Her voice has a little gravel in it, similar to that of Elle King or Morgan Wade, with the melodic grasp of RaeLynn or Tenille Townes. The production is bona fide pop thanks to the man with money in his ears, Shane McAnally, who also has an eye on the spreadsheets and knows where to target Kylie. It’s all Gucci on the song Gucci, which will appeal to the 25-34 demographic who might strike a pose to a clip of the song on TikTok.
The country king of that app is Walker Hayes, who co-wrote and sings backing vocals on Country Anyway. Despite mentioning Miranda Lambert and Tootsie’s lounge, a hangout for songwriters who are down on their luck, is a pop song in the form of a conversation with Kylie’s mama about Nashville. It rhymes ‘awesome’ with Boston, Austin and Charleston.

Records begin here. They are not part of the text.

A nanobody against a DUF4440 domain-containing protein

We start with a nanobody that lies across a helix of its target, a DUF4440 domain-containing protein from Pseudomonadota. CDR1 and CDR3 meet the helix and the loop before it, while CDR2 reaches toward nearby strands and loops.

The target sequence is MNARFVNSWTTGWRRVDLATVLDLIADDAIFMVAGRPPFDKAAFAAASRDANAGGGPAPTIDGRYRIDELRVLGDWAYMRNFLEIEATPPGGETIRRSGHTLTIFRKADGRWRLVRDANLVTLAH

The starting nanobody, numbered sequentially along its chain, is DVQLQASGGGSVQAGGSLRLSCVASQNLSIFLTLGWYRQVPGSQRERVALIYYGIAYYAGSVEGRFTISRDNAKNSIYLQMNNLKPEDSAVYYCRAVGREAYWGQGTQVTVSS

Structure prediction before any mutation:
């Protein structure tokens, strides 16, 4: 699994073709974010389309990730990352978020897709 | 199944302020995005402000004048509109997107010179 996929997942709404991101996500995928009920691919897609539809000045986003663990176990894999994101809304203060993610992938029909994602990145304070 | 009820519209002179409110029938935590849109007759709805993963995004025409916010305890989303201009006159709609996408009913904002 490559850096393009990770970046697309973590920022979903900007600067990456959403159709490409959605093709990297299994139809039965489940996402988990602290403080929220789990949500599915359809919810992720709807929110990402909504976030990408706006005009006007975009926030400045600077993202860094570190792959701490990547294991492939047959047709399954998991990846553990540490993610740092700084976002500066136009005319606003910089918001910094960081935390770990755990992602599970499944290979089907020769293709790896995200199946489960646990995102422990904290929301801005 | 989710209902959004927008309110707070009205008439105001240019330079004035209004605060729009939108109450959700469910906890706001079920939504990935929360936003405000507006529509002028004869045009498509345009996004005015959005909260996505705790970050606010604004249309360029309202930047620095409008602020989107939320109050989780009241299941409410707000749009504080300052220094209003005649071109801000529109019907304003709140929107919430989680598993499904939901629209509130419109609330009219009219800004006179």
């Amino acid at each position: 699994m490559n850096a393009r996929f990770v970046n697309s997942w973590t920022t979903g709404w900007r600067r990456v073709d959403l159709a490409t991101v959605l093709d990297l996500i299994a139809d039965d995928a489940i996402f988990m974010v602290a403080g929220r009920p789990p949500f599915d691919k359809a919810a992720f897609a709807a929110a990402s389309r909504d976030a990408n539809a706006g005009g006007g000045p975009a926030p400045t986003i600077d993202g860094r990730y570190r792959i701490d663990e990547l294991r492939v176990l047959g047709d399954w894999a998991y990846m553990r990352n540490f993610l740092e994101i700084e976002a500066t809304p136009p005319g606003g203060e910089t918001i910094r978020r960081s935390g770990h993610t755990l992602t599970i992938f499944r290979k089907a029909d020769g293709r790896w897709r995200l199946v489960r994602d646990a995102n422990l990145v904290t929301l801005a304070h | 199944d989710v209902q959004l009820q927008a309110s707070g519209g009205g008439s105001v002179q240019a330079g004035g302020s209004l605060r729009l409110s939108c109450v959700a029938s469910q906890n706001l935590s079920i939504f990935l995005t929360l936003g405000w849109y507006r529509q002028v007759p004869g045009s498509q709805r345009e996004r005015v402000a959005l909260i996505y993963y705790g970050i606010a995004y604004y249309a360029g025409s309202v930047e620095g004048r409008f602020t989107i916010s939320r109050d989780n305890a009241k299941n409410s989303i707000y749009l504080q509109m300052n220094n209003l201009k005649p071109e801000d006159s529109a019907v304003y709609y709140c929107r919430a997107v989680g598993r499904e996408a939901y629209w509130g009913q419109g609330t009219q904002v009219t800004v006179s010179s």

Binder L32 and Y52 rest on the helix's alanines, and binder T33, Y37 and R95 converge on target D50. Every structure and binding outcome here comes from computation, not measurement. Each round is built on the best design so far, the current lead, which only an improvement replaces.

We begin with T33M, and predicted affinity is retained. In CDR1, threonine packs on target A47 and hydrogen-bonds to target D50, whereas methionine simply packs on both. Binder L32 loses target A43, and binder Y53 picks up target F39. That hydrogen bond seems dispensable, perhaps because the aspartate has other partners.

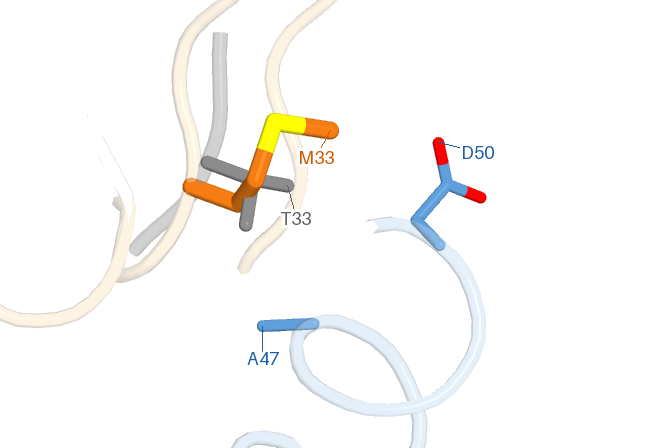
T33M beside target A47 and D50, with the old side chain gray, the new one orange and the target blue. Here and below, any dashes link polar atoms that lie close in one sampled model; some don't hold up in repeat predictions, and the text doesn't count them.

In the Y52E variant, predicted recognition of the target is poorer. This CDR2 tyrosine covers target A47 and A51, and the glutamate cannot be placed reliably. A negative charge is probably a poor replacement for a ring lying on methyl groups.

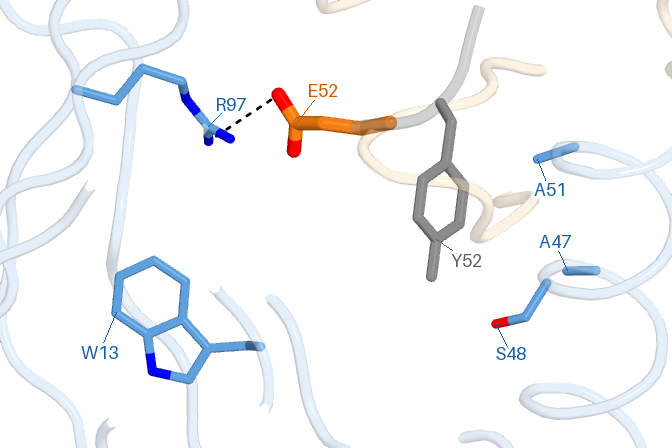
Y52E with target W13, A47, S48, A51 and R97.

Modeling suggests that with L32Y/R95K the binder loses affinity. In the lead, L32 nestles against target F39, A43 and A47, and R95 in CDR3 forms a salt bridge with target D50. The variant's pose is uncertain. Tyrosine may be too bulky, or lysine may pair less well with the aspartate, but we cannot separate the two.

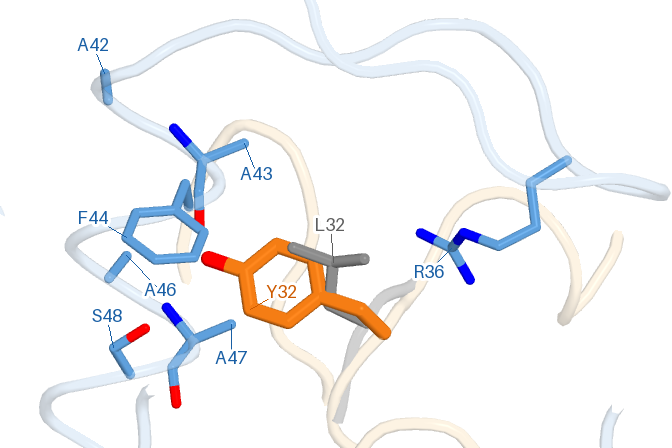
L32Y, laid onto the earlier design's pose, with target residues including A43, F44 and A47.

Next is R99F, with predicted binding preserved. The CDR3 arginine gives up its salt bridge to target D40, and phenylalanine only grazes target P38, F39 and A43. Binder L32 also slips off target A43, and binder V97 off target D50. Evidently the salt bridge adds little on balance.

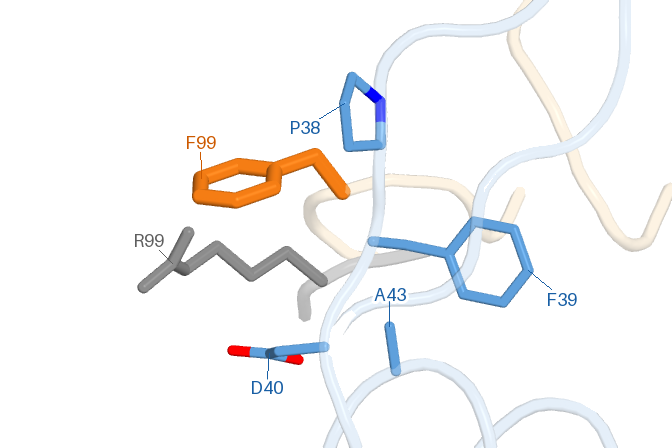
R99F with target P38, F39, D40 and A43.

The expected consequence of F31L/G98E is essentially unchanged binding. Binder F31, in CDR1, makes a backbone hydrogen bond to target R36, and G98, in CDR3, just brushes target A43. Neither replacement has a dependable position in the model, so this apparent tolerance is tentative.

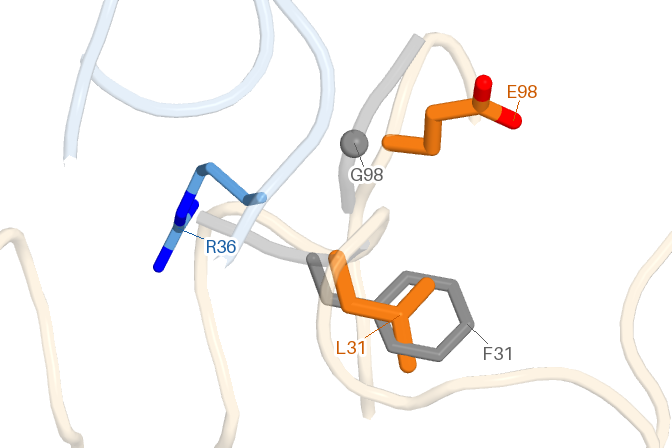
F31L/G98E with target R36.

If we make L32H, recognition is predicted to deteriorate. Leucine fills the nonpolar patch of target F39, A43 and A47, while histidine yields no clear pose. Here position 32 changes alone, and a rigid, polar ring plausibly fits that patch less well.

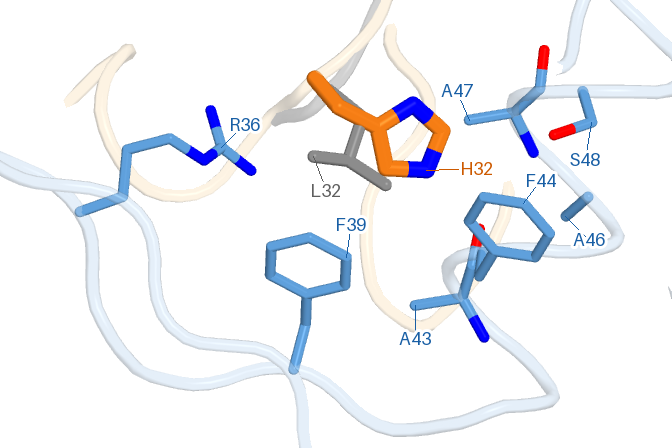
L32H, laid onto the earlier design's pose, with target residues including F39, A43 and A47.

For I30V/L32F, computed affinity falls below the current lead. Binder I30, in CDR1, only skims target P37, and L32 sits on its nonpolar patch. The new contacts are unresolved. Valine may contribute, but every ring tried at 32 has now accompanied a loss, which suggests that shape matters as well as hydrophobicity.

Kylie’s music is a clash between the rural and the urban, the country and the pop. Love Like We’re Drunk is a song that I can hear hen parties bellow on Lower Broadway in Nashville, while Independent With You is a more domestic come-on. Over A Redneck nicks the ‘red-red-redneck’ hook from Boys Round Here and surrounds it with a magnificently produced pop song.

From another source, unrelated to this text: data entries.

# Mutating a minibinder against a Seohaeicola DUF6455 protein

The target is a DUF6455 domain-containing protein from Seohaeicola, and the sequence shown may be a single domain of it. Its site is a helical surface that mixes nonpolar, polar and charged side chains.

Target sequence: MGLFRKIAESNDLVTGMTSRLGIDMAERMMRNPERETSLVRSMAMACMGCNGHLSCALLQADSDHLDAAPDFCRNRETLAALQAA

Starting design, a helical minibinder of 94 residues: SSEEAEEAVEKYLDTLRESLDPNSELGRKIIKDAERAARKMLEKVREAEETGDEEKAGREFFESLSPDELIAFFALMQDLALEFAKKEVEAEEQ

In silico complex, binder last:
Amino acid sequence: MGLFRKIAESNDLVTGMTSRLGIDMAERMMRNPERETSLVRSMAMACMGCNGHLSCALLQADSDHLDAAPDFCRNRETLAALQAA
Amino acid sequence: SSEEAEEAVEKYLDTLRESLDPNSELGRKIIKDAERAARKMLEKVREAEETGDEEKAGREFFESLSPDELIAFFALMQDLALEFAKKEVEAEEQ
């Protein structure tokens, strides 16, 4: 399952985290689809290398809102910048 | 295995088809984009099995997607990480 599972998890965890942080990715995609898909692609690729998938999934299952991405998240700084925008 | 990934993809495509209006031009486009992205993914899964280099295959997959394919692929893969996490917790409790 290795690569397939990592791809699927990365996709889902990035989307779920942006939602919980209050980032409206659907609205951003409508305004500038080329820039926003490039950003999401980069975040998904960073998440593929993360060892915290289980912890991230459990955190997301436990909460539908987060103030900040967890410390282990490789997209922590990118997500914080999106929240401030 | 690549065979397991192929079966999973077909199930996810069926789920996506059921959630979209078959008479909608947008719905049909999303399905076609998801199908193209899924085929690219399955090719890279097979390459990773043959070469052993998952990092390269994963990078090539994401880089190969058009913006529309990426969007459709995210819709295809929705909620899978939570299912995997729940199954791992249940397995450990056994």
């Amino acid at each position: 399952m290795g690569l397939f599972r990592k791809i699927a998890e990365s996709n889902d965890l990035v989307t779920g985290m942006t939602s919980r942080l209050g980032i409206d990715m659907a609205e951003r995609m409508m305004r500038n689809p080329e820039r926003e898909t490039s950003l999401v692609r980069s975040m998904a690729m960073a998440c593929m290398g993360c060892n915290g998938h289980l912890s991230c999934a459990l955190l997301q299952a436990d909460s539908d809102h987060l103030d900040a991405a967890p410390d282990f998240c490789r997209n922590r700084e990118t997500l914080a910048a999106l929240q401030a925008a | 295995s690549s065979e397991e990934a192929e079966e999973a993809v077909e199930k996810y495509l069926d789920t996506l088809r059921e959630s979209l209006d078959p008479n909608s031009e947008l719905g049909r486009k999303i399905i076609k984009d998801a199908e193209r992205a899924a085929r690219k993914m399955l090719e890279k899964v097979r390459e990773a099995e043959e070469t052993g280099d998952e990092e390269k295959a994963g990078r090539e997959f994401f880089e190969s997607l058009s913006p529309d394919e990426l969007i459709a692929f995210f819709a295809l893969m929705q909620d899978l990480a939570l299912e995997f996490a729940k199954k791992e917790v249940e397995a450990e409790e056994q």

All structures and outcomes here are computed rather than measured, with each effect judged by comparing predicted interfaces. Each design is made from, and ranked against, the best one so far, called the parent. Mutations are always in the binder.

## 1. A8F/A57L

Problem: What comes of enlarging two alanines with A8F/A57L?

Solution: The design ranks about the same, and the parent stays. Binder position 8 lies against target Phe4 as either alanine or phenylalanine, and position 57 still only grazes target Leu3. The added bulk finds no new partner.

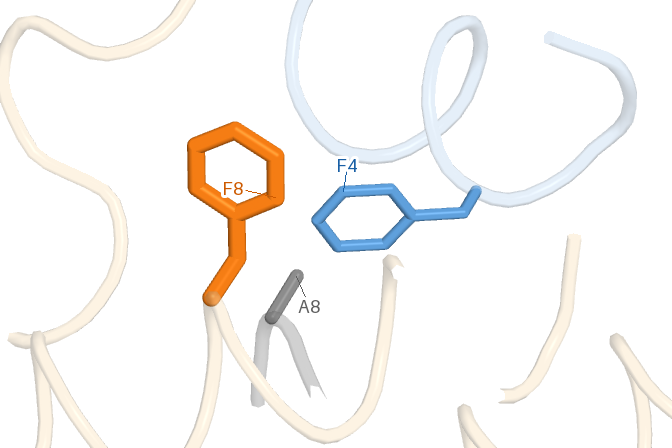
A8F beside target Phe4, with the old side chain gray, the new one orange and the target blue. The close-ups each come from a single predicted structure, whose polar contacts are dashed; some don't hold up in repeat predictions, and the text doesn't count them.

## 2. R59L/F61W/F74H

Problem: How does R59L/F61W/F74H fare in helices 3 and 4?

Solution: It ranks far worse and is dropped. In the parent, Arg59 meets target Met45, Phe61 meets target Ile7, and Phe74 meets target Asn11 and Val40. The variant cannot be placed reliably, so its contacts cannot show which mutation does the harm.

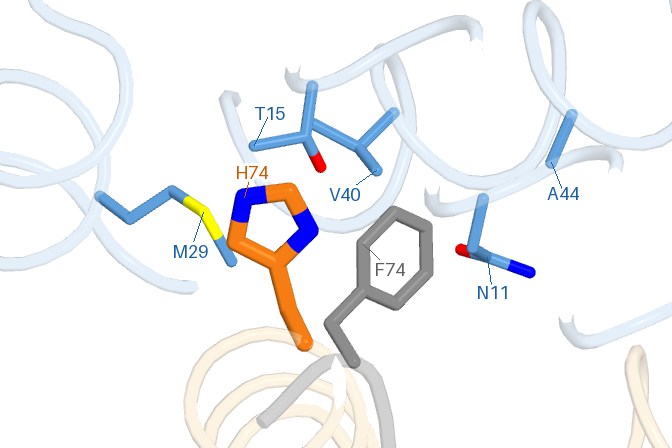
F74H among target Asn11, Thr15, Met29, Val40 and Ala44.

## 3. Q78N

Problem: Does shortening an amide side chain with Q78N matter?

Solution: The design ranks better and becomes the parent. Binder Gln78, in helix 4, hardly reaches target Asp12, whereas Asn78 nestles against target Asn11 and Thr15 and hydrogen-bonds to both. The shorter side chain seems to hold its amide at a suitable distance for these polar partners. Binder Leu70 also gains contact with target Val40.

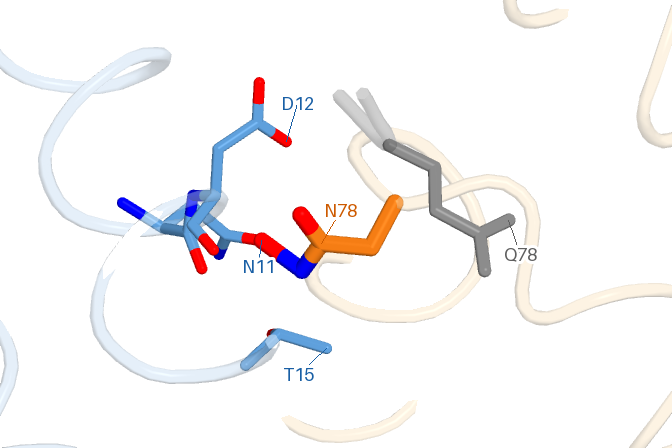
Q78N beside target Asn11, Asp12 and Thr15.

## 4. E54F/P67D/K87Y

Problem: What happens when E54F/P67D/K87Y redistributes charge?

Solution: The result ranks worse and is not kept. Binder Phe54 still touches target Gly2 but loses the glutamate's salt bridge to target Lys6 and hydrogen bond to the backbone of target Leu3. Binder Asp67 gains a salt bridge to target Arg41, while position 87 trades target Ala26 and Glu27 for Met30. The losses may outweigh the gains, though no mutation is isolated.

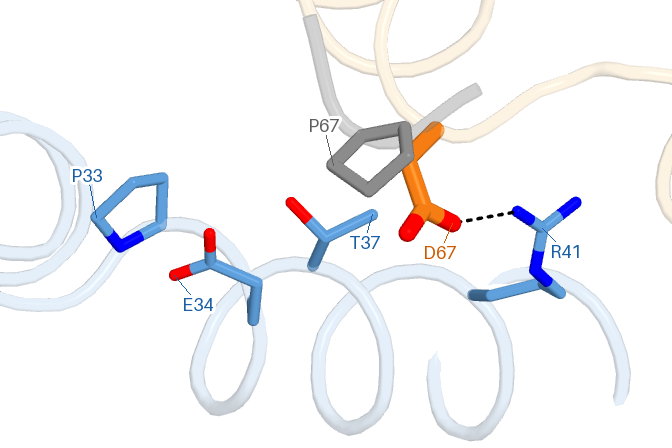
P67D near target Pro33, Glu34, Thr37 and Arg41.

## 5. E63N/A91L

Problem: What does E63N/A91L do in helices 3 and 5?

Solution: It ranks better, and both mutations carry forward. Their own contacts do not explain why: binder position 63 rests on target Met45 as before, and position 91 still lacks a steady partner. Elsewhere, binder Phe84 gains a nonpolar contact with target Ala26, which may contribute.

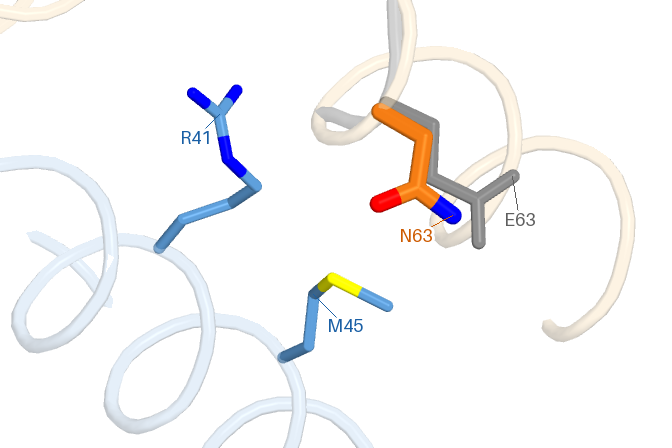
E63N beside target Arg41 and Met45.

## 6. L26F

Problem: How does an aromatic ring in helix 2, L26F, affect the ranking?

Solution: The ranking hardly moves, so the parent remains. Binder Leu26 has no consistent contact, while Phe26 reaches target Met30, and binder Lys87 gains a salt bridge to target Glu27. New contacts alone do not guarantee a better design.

If He Wanted To He Would is a lovely bit of sisterly advice, while the great Nash Overstreet from Hot Chelle Rae helped her write Mean Girls, which seems like a teen version of Girl Goin’ Nowhere by Ashley McBryde. It is a shame she couldn’t shoehorn the name Gretchen Wieners into the song.
Kylie is making the music Jillian used to make, and that is the circle of life in country music.